***** EXERCISE INPUT

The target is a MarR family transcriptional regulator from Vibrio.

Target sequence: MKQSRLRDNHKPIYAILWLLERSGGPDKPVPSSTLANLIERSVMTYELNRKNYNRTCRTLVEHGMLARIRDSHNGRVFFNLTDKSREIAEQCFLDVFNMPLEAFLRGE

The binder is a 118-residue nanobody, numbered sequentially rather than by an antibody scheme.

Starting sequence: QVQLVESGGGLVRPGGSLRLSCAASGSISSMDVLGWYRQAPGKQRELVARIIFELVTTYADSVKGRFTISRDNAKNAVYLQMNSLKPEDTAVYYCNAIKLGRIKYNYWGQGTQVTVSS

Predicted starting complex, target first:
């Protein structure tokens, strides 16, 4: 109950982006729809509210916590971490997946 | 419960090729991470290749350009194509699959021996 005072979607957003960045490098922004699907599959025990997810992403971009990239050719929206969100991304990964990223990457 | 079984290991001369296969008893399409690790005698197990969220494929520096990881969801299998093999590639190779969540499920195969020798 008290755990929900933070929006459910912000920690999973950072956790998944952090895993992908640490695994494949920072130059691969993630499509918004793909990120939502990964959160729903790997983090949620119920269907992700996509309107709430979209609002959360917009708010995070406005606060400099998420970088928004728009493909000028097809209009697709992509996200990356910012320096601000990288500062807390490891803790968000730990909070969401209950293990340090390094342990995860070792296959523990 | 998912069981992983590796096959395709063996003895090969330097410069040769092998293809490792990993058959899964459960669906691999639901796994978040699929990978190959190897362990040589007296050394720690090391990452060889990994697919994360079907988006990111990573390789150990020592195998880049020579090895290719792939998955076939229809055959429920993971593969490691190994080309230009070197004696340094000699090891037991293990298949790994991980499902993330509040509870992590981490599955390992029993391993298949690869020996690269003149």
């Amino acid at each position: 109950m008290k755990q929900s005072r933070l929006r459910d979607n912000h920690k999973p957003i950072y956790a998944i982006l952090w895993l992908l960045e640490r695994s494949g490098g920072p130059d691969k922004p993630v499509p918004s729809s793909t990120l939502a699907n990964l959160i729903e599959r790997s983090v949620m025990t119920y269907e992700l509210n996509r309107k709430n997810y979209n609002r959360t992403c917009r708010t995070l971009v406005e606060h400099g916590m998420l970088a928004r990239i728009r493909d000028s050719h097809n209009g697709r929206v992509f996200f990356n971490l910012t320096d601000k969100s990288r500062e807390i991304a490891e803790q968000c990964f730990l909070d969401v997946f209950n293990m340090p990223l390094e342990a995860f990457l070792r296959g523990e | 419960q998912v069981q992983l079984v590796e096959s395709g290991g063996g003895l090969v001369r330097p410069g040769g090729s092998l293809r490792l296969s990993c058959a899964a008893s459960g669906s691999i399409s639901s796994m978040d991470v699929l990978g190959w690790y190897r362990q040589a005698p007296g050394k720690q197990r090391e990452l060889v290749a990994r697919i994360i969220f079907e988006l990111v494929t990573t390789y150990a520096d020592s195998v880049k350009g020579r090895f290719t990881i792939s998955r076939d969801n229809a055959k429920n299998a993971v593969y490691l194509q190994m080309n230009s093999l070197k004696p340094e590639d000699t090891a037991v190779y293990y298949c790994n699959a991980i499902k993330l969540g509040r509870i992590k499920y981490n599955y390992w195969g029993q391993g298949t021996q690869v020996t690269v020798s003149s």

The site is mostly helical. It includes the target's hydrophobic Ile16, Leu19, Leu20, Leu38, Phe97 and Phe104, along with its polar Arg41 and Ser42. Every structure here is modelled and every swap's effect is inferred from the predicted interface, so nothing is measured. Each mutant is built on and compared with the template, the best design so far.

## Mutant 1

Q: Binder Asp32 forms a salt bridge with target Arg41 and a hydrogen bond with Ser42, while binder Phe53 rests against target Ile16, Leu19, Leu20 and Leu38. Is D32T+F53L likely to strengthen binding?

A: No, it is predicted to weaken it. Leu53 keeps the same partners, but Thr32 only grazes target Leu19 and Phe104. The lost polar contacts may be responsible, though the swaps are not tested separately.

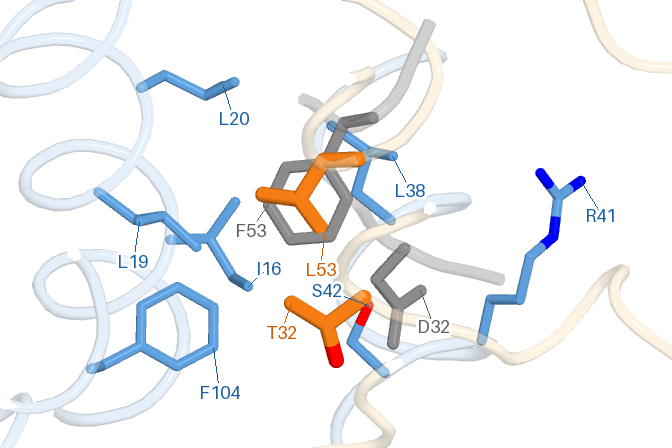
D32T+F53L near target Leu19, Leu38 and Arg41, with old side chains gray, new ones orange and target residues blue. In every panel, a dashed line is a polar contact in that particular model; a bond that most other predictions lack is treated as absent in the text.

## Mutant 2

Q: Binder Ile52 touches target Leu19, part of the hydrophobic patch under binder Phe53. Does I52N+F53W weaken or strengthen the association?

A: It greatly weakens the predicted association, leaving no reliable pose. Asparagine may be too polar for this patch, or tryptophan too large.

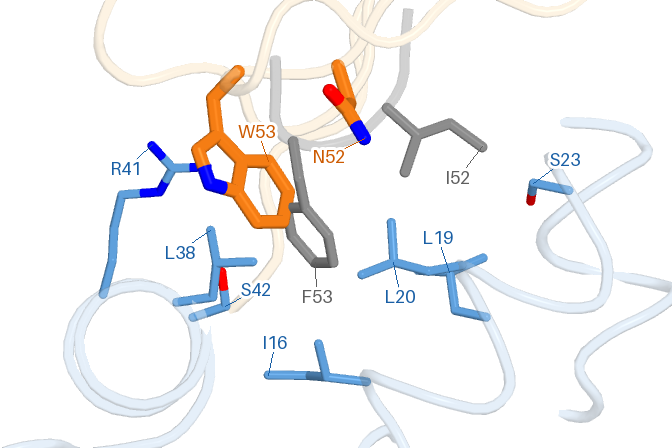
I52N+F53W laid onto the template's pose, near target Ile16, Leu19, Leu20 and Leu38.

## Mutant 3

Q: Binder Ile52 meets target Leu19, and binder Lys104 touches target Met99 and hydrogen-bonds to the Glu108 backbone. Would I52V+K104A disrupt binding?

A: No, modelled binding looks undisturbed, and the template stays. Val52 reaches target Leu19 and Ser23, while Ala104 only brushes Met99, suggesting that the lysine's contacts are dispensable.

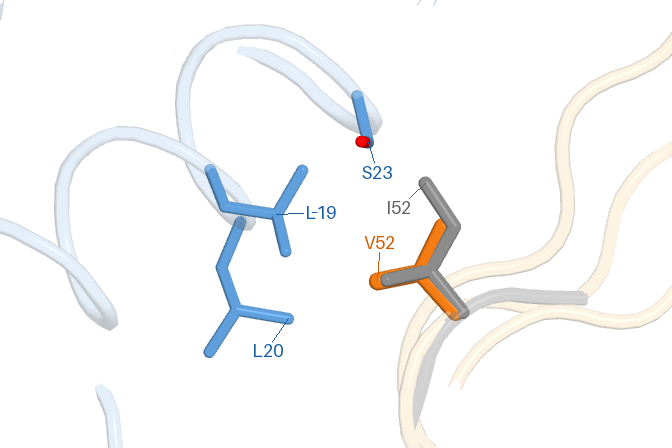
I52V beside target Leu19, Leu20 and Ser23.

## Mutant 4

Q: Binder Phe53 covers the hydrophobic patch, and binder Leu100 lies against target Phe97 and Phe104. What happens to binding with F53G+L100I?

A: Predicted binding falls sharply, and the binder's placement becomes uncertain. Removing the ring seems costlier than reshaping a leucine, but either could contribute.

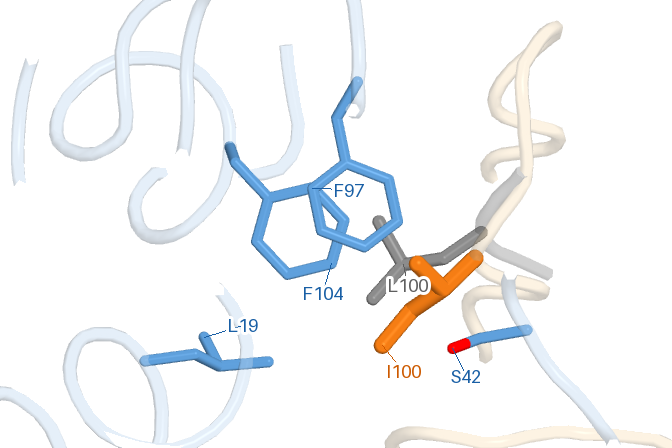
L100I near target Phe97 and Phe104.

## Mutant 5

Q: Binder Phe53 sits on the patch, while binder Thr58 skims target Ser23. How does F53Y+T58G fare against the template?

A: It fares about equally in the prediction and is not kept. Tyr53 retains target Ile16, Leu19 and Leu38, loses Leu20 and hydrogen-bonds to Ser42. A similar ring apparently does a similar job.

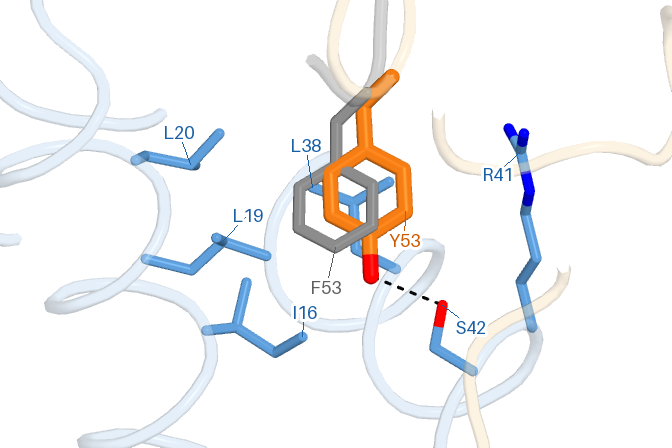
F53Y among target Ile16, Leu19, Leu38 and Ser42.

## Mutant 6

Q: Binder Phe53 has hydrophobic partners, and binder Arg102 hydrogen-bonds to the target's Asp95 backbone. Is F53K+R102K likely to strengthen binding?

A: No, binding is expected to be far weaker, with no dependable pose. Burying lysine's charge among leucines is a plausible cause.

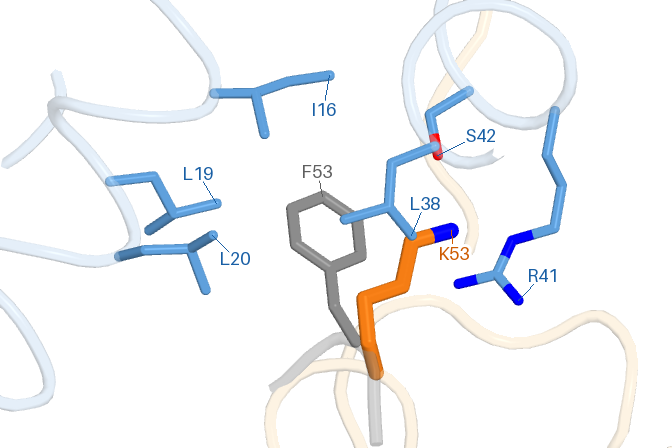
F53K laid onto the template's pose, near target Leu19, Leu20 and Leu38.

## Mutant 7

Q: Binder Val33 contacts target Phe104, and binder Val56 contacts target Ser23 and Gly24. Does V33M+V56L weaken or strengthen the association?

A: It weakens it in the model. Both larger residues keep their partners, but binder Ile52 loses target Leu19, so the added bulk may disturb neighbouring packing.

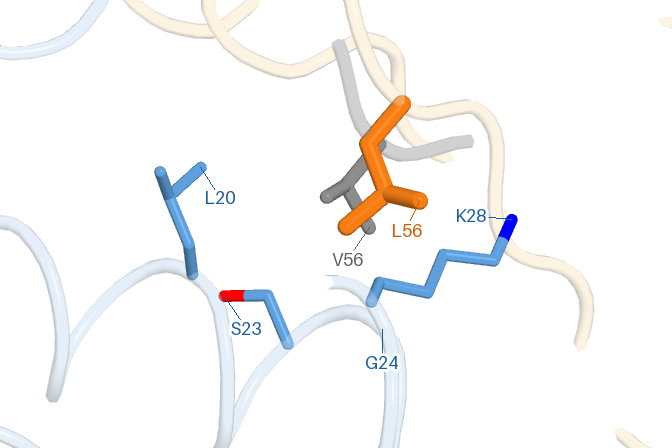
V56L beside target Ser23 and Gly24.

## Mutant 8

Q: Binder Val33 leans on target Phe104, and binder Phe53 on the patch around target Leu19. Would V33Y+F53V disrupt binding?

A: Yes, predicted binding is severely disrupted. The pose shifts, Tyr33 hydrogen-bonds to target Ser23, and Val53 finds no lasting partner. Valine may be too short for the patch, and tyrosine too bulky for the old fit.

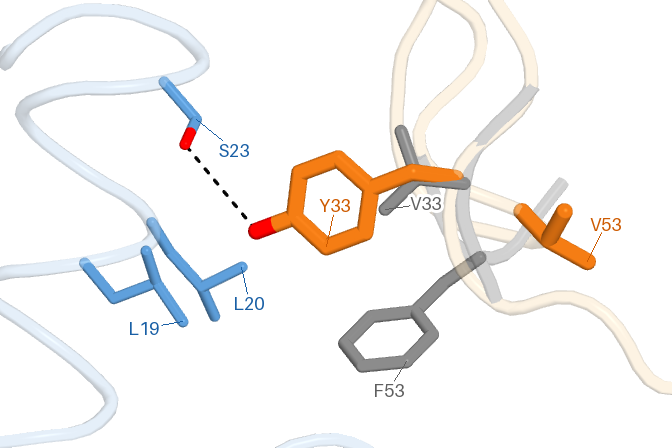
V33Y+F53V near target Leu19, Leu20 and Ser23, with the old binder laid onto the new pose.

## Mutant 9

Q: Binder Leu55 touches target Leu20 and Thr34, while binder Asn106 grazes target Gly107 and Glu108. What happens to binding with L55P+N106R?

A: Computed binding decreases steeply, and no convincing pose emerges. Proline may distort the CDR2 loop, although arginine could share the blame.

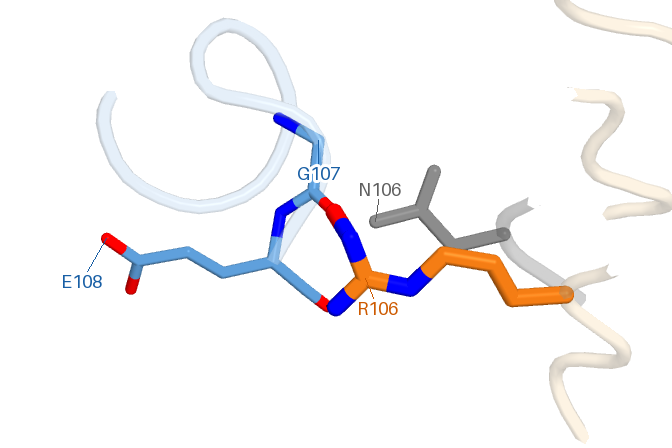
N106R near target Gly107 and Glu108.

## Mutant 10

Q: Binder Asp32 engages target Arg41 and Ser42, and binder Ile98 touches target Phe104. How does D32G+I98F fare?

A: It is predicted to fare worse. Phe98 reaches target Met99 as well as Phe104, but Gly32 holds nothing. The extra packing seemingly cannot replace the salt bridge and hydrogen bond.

**********

#### TASK DETAILS
Lines that contain the string "loses" should be copied from the material above.

#### TASK RESPONSE
A: It fares about equally in the prediction and is not kept. Tyr53 retains target Ile16, Leu19 and Leu38, loses Leu20 and hydrogen-bonds to Ser42. A similar ring apparently does a similar job.
A: It weakens it in the model. Both larger residues keep their partners, but binder Ile52 loses target Leu19, so the added bulk may disturb neighbouring packing.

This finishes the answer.